Fully insured plans refer to employers that pay a third-party insurance carrier a fixed premium to cover claims and fees.
“It (the mandate) doesn’t impact the entire insurance market within North Dakota,” PERS Executive Director Rebecca Fricke testified during a Government and Veterans Affairs Committee meeting on Thursday, Jan. 9.
Blue Cross Blue Shield Vice President Megan Hruby told the committee that two-thirds of the provider’s members would not be eligible for the monthly cap, calling the bill a “false promise.”
“We do not make health insurance more affordable by passing coverage mandates, as insurance companies don’t pay for mandates. Policy holders pay for mandates in the form of increased premiums,” Hruby said.
She touted the insurance provider having already placed similar caps on insulin products and said companies should be making those decisions, not the state government.

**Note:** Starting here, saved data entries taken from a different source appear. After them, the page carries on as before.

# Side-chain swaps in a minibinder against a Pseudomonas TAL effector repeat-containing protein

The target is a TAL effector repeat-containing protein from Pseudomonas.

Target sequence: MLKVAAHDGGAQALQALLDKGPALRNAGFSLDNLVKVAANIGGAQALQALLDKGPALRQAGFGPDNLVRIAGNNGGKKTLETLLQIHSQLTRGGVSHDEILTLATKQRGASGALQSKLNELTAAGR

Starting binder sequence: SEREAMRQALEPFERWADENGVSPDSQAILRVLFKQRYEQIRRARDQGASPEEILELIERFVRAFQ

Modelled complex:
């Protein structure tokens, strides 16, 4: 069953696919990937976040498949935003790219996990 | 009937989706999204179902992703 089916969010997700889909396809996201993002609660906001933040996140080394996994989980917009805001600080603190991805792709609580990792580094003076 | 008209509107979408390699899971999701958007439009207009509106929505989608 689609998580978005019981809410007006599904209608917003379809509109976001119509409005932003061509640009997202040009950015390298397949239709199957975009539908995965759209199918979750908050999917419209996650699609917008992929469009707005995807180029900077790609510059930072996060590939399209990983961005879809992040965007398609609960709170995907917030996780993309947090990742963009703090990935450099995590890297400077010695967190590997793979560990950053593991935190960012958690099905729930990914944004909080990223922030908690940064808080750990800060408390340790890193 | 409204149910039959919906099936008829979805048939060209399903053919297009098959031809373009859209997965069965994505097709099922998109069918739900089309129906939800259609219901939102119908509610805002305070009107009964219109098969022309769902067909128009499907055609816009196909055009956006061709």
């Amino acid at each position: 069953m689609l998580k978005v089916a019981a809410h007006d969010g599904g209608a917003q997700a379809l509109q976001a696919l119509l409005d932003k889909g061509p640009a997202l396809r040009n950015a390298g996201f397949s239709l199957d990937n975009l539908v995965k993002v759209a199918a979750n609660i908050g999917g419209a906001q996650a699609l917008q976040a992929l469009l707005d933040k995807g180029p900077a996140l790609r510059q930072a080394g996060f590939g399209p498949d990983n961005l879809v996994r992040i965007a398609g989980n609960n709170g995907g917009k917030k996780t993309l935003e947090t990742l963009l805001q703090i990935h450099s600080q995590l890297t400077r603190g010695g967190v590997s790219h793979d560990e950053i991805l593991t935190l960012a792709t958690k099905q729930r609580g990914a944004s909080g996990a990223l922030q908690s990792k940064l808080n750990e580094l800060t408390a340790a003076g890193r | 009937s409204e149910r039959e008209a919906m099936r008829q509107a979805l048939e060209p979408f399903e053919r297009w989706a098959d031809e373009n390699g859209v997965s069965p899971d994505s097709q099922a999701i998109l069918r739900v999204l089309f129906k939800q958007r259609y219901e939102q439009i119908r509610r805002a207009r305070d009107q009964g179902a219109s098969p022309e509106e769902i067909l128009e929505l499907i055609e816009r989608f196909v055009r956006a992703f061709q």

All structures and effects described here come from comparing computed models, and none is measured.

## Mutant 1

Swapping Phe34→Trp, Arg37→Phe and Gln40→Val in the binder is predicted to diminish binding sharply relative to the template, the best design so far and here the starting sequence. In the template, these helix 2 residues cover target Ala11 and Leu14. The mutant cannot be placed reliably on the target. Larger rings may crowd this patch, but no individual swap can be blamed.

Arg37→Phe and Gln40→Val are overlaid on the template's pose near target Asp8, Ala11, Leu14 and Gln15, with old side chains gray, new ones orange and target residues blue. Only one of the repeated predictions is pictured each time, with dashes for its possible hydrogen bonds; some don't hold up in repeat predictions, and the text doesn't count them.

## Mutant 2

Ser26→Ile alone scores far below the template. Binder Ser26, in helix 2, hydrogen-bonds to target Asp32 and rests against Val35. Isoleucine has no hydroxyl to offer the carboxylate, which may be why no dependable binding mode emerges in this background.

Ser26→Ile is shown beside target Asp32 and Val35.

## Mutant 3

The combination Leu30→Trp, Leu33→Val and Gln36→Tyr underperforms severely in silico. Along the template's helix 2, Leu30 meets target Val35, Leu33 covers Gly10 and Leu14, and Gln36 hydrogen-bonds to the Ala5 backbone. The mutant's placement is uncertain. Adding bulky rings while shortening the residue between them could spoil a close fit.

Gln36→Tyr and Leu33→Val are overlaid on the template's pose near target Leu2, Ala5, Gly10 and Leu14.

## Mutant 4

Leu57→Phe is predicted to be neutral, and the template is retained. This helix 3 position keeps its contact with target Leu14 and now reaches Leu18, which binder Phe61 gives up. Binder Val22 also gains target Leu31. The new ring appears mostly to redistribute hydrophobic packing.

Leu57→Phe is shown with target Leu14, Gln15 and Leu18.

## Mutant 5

Sanford Health and the Greater North Dakota Chamber also had representatives testify against the bill.
Advocates for the spending cap said higher premiums are worth lowering the cost of insulin drugs and supplies.

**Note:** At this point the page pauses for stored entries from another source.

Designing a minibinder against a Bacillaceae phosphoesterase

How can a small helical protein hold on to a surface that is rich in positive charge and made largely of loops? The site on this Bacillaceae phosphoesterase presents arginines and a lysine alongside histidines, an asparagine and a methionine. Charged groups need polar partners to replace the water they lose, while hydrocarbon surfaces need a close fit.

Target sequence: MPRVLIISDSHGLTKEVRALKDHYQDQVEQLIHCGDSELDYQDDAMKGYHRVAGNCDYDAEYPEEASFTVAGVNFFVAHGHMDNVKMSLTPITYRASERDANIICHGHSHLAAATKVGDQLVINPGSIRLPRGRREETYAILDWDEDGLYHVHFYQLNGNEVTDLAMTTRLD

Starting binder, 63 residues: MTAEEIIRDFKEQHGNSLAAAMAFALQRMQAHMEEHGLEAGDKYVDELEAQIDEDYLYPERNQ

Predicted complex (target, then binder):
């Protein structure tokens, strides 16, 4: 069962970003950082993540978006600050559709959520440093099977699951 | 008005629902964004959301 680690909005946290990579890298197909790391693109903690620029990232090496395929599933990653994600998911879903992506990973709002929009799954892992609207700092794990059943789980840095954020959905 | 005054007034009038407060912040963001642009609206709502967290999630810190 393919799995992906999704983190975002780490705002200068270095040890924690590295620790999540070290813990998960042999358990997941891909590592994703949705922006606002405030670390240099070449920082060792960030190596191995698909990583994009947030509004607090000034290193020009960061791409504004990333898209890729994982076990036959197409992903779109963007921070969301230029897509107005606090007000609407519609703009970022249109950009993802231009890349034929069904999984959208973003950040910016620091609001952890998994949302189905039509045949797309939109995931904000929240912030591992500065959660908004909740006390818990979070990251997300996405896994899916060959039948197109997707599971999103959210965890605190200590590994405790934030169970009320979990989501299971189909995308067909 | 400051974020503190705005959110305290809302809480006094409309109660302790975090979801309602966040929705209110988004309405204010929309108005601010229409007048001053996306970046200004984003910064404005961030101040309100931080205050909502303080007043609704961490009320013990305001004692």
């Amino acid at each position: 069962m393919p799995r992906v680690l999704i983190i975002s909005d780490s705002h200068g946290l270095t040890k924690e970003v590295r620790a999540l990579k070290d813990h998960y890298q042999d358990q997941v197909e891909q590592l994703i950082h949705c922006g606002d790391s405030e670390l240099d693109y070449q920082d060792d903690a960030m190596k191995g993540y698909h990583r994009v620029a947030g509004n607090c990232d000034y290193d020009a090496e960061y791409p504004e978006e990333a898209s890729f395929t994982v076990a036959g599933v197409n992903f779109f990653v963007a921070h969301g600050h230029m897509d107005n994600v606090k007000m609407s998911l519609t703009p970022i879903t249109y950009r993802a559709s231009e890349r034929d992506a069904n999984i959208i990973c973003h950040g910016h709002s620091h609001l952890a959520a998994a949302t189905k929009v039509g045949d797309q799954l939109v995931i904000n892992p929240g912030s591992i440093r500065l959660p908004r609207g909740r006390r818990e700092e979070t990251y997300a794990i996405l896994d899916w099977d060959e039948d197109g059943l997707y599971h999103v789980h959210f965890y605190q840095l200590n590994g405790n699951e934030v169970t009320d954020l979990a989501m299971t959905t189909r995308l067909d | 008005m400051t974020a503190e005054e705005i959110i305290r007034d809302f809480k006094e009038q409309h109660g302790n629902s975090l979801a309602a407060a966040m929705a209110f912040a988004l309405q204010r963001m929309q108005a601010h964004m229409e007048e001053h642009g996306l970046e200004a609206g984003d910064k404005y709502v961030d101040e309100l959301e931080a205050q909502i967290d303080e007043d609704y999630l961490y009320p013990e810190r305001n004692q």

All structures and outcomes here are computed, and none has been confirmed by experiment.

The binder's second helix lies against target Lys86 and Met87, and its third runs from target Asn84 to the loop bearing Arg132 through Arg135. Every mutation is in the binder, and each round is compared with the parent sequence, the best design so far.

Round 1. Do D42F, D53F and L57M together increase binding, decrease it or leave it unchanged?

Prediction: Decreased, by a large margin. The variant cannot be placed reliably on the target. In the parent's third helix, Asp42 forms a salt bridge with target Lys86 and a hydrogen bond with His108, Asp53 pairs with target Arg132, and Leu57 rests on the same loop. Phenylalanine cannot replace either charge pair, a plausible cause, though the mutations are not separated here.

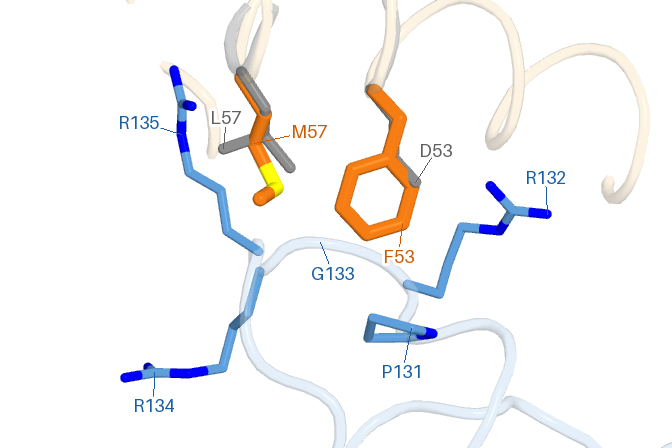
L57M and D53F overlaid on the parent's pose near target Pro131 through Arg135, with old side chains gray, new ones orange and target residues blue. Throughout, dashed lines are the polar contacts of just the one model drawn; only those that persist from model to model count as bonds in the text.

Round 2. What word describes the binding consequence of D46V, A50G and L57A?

“One of the first things that people ask me about is, ‘Why should I pay for your insulin?’ And my response is, ‘Why should I have to pay for your premiums?’” Danelle Johnson, of Horace, said in her testimony.
If adopted and as written, the spending caps brought by
House Bill 1114
would apply to the North Dakota commercial insurance market and cost the state around $834,000 over the 2025-27 biennium.
According to the 2024 North Dakota diabetes report,
medical fees associated with the condition cost North Dakotans over $306 billion in 2022.
The state has more than 57,200 adults diagnosed with diabetes, and a staggering 38% have prediabetes — a condition where blood sugar levels are high but not high enough to cause Type 2 diabetes.
Nearly half of those people are adults 65 years old or older.
North Dakotan tribal members were also found to be twice as likely to have diabetes compared to their white counterparts.